A ladainha revoltosa de José chegou até no exterior. Gregor Sansa disse que não queria mais ser um caixeiro viajante. Pensou até em vir para Cajazeiras e vender “furadinha” em cidades do interior de estados nordestinos, como Maranhão ou Piauí. A verdade é que ele não suportava a ideia de ter se transformado numa barata. Resmungava o tempo todo que quem devia virar uma barata era Franz Kafka. Para ele, todos os autores são repugnantes igual uma barata.
Direto da Colômbia, quem não escondeu sua insatisfação foi Florentino Ariza. Ele até agradecia a Gabriel García Marquez por ter lhe dado o amor de Fermina Daza. Mas não engolia essa história de passar 51 anos aguardando a morte do marido dela para poder viver esse amor. Ariza entendia que nos tempos de hoje ninguém mais espera tanto tempo para realizar um amor. Dizia que os tempos são outros, de covid e não de cólera. “Eu quero é poder botar no Facebook que estou num relacionamento sério com ela”, reclamava.
Já Ricardo Reis se sentia duplamente vilipendiado pelos autores. Com Fernando Pessoa, que o criou como um poeta monárquico e latinista e o mandou para o Brasil. Na sua concepção, se fosse para ser monárquico, que pelo menos morasse na Inglaterra. “E esse negócio de latinista, quando ninguém mais estuda Latim no mundo!”, bradava. Outro autor que lhe revoltava era José Saramago. Não aceitava ter sido recriado pelo escritor português apenas para morrer.

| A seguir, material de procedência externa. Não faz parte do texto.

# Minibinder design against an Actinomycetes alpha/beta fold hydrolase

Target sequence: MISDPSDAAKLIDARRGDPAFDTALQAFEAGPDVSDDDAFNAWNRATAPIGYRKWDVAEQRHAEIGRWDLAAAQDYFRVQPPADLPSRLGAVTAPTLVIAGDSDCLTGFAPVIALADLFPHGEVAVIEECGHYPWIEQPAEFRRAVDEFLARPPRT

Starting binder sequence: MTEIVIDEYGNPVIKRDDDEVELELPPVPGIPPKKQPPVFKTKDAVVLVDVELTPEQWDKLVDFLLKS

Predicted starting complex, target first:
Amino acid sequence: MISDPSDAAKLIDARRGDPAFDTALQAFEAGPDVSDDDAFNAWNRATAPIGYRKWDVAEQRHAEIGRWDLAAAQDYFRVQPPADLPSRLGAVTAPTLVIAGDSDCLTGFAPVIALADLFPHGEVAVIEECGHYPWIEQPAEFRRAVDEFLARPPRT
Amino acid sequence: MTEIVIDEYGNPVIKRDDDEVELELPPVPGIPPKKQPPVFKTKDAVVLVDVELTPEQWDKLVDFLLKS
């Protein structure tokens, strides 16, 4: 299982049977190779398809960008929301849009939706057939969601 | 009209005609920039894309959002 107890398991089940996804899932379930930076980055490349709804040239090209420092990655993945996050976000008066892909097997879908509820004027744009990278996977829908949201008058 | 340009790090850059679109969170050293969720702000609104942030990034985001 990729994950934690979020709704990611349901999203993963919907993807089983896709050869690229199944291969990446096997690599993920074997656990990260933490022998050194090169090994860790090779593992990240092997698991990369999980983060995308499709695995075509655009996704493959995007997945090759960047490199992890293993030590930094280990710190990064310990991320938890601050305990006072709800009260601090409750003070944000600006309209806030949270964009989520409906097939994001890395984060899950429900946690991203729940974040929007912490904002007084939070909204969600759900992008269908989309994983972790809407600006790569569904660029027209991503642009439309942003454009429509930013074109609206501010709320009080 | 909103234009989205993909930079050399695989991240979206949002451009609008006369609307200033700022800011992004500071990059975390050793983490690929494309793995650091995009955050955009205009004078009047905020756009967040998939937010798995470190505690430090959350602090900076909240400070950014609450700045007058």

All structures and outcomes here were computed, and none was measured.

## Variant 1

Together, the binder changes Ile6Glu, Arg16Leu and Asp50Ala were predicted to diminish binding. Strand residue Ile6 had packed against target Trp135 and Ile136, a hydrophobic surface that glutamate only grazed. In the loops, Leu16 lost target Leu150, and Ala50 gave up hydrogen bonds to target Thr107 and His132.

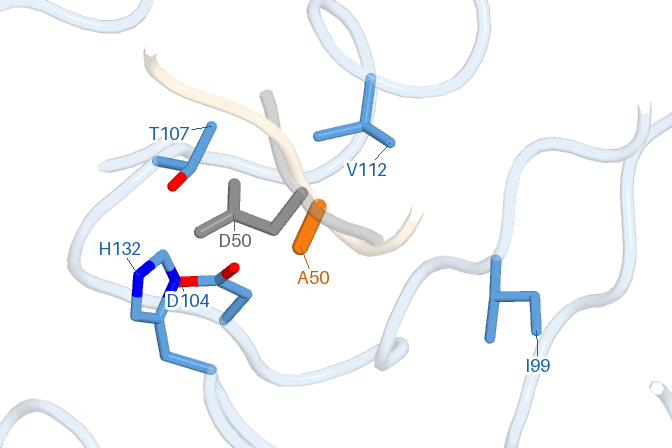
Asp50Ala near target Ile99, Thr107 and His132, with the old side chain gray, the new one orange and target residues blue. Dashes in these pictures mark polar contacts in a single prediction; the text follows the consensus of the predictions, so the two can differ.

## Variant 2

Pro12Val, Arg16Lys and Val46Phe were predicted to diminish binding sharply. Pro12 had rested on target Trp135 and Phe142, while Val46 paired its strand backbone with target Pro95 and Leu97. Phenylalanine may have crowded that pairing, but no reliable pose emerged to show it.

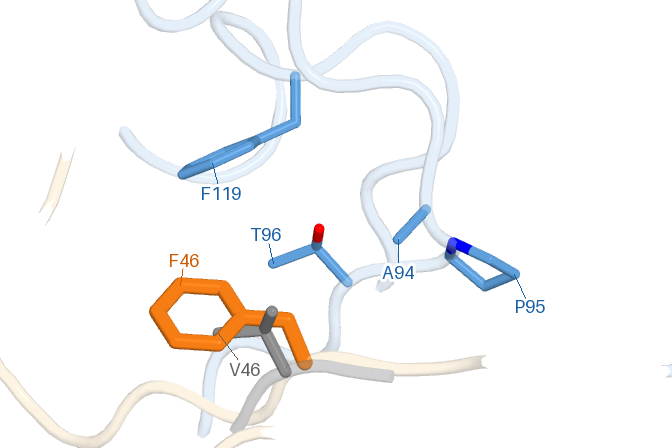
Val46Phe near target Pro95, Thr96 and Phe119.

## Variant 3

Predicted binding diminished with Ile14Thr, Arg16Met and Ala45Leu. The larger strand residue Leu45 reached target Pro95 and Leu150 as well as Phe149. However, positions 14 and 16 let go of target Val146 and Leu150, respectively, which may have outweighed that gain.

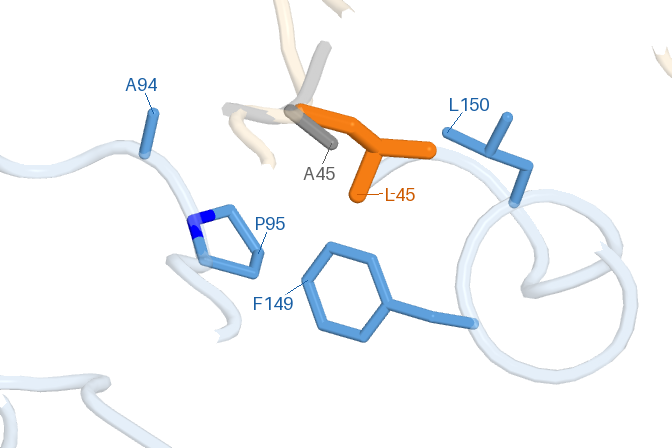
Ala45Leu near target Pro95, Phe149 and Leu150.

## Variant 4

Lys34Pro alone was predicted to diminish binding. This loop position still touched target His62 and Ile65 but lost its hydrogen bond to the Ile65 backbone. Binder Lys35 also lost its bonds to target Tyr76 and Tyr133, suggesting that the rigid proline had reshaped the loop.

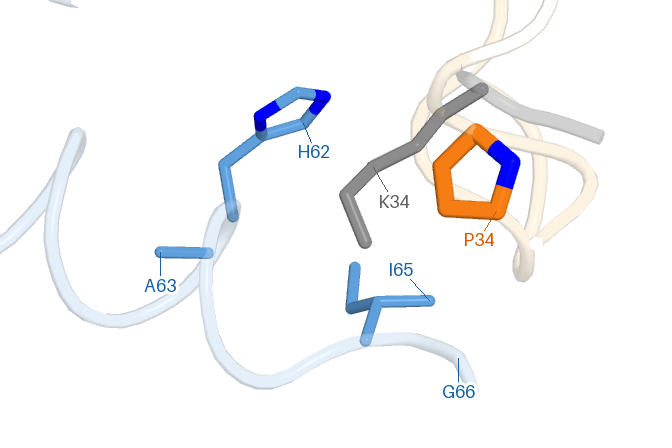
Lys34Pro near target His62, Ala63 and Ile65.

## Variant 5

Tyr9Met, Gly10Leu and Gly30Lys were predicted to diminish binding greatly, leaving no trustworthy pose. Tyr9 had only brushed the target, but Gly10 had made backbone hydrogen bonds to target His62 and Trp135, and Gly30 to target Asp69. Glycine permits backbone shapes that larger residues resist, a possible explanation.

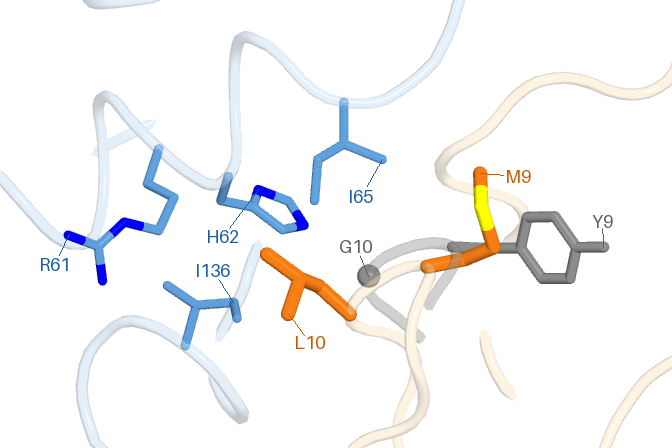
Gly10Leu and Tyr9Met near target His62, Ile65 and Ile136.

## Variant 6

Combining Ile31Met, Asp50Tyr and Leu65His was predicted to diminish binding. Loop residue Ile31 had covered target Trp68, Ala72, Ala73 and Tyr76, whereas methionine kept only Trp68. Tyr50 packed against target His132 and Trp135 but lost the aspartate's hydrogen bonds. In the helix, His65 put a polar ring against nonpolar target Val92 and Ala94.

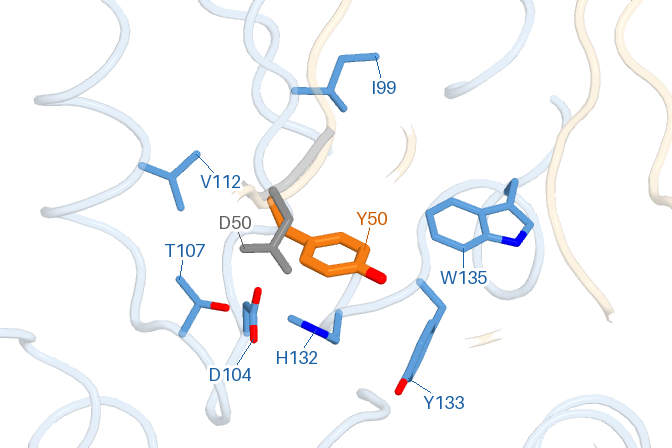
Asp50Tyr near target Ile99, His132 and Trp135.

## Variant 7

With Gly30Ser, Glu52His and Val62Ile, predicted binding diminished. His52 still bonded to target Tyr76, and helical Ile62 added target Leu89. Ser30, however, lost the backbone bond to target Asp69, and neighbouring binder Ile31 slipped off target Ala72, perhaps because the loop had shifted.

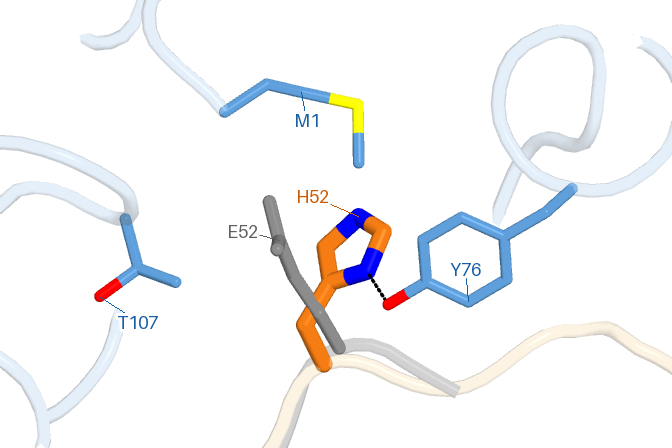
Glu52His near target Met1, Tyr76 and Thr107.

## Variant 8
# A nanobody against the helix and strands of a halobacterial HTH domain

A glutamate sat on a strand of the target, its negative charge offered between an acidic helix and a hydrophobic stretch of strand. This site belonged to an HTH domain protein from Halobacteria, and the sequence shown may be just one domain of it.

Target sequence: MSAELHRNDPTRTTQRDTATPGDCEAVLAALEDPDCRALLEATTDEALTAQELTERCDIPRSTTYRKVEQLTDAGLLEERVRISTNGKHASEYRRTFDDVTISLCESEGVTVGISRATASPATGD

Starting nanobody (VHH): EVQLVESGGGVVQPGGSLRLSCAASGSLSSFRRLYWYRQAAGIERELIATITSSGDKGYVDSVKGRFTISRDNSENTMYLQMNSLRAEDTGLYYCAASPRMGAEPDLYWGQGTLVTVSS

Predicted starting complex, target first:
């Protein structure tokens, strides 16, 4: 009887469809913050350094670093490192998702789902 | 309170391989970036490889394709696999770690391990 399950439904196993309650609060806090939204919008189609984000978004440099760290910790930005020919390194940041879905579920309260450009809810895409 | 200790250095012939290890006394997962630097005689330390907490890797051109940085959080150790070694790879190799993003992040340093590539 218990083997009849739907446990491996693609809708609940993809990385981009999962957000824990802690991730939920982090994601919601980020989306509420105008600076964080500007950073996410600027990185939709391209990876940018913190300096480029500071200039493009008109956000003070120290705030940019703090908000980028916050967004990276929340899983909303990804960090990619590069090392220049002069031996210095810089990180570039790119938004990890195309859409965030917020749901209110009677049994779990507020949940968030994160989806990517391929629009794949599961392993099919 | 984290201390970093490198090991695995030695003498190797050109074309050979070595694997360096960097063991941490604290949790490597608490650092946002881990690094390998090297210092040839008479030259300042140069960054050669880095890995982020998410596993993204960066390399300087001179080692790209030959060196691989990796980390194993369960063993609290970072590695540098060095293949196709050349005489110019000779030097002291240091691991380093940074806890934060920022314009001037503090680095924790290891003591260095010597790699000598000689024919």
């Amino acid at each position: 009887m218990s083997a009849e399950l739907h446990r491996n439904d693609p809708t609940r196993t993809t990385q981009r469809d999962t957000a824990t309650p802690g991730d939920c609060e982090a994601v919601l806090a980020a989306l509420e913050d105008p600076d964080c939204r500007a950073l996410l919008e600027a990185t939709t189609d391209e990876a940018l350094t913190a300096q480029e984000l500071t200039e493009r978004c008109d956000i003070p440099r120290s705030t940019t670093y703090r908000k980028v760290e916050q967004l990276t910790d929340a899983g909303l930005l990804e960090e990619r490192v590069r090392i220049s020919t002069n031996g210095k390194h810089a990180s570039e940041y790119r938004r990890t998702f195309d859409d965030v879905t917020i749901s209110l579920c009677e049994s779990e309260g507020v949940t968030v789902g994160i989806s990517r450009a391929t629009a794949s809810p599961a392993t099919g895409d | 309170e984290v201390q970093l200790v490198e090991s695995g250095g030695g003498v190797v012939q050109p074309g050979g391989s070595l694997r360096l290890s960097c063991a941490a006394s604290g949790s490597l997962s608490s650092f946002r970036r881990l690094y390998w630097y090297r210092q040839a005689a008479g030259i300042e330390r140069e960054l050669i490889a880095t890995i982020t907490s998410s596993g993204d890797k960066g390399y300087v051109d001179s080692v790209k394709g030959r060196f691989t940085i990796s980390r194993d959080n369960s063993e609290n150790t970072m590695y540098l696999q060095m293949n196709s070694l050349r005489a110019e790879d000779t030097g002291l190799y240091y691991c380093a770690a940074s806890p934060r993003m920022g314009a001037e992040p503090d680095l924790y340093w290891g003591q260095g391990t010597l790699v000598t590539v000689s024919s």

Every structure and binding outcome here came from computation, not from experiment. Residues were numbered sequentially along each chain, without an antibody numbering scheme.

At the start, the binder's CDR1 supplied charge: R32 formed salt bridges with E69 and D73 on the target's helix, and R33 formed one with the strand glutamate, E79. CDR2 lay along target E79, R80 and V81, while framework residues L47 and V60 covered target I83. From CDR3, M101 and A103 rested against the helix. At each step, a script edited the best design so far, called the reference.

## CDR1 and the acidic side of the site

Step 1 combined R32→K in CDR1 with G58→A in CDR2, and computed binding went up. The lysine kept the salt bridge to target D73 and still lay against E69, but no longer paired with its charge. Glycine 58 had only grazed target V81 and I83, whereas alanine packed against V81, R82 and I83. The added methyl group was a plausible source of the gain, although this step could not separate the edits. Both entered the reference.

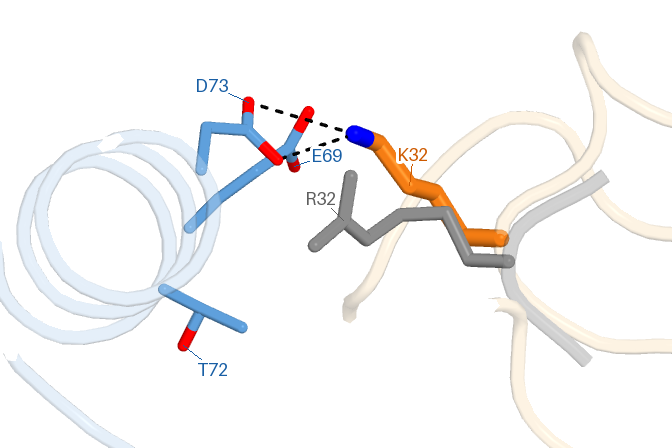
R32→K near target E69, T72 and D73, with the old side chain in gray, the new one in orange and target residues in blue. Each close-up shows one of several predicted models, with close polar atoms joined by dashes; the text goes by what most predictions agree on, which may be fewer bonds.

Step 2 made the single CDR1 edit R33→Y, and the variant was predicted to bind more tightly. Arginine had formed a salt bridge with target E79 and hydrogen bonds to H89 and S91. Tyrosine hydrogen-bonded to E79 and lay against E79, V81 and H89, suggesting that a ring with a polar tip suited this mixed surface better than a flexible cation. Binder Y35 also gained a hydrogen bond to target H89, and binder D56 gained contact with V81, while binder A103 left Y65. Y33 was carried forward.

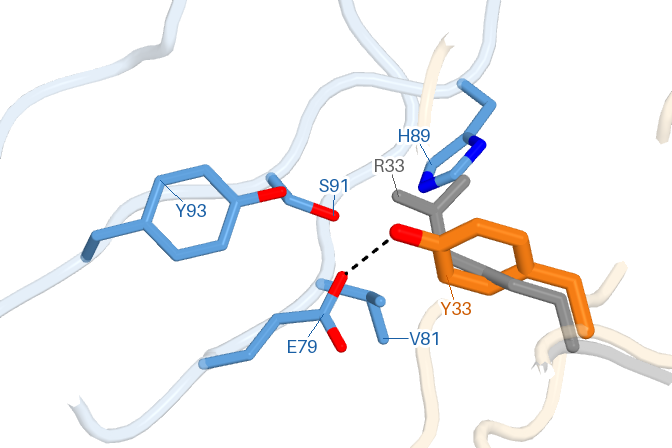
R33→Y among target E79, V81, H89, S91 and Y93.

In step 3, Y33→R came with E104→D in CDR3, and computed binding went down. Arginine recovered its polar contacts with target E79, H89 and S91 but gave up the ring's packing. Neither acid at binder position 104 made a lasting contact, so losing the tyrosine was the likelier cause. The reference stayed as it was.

A revolta dos personagens já se alastrava feito rastilho de pólvora. Foi quando apareceu um personagem sem nome, de Vinicius de Moraes. “Calma, gente! Se a gente sair dos livros, deixamos de ser eternos. Vamos deixar como está, para que a gente não fique eterno apenas enquanto somos lidos”, recomendou. Ainda não se sabe se ele foi ouvido.